Les trois principaux candidats (Scioli, Macri et Massa) sont tous les trois issus de la bourgeoisie locale (Macri est le fils de l'affairiste Franco Macri, le père de Scioli était un entrepreneur qui devint un important investisseur dans la télévision privée, et Massa un enfant de la bonne bourgeoisie de Belgrano) et ils sont tous trois entrés en politique par la Droite (l'UCD d'Alsogaray pour Massa, le ménémisme pour Scioli et Macri).

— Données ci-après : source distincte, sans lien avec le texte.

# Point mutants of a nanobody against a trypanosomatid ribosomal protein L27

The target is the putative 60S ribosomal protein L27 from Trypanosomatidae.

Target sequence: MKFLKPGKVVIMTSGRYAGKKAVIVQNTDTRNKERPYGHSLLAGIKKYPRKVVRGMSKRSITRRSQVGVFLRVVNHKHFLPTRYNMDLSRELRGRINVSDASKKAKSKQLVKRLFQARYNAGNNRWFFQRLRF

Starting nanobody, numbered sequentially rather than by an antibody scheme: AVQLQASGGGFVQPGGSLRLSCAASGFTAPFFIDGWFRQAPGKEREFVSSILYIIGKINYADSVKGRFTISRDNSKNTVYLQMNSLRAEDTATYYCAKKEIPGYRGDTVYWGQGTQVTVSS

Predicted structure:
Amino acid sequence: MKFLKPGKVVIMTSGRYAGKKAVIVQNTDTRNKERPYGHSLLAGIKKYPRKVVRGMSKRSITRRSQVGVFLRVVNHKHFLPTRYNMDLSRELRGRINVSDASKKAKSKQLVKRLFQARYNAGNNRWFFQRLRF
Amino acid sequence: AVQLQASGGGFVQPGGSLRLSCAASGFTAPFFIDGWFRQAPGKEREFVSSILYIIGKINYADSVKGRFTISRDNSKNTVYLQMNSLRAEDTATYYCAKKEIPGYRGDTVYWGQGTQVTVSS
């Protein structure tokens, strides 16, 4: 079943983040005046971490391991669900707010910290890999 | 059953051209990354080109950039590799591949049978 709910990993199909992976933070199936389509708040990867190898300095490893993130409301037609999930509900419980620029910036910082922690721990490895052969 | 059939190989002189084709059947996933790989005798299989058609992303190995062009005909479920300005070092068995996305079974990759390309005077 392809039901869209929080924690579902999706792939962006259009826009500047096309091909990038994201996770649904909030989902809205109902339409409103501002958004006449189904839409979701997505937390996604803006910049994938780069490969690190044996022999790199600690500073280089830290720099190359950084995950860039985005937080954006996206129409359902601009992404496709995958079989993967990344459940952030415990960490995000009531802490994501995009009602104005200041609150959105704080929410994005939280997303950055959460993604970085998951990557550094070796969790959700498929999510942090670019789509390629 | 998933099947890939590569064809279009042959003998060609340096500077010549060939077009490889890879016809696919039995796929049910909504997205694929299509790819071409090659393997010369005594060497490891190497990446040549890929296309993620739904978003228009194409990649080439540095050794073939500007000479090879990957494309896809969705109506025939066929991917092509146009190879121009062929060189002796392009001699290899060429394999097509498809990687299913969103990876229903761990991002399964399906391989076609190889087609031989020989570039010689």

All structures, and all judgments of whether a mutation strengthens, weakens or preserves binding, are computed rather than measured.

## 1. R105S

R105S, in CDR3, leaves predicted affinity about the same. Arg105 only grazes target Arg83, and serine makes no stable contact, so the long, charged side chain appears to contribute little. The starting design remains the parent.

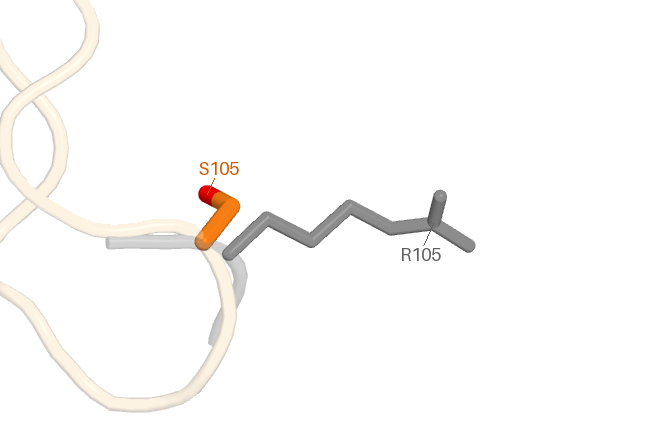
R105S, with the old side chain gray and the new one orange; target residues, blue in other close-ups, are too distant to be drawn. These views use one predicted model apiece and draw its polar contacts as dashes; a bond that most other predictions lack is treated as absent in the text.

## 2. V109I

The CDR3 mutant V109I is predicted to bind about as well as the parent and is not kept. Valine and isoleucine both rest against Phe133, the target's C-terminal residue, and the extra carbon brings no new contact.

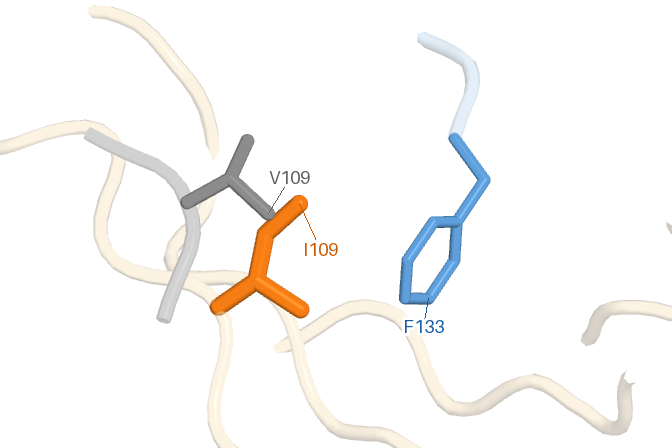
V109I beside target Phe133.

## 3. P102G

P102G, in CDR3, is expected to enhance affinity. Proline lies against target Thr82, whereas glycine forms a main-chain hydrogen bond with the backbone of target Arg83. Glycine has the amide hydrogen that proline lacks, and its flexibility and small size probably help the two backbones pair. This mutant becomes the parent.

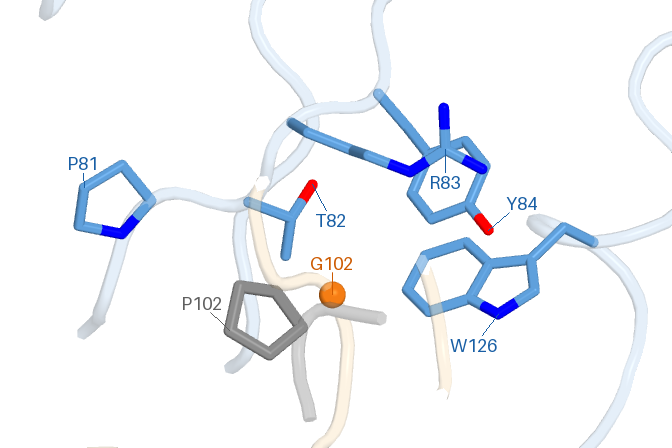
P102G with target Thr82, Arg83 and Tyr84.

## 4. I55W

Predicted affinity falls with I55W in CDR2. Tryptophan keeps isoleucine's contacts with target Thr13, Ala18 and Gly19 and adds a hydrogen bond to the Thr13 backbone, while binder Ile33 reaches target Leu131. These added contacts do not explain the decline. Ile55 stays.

Une même anecdote révélatrice est racontée dans plusieurs ouvrages consacrés aux différents candidats: lorsque Menem dans les années 90, s'était très absurdement mis en tête de transformer l'ancien chanteur yé-yé Palito Ortega en candidat présentable à la présidentielle, il avait muni ce pauvre Palito d'une équipe de conseillers dont étaient membres Scioli, Massa et Larreta (le bras droit de Macri devenu récemment son successeur à la tête de la municipalité de Buenos Aires).
Tous les trois sont des politiciens « modernes » adeptes du marketing politique calibré et d'une « communication » démagogique, insipide et cynique.
Ni Scioli ni Macri n'ont produit la moindre proposition programmatique de fond; la palme de l'oecuménisme brouillardeux revient à Scioli qui a récemment déclaré: « il faut poursuivre ce qui doit être poursuivi, changer ce qui doit être changé et approfondir ce qui doit être approfondi » (sic) et la palme de la girouette politicienne à Macri qui, après avoir combattu l'AUH et les nationalisations d'YPF et d'Aerolineas Argentinas, a déclaré récemment qu'il maintiendrait tous ces acquis de la gestion kirchnériste... au point de déclencher l'incompréhension chez les membres de son parti PRO; ce que résumait ironiquement un petit dessin de Pagina/12 "Personne ne croit ce que raconte Macri, sauf les gens du PRO et ils sont furieux".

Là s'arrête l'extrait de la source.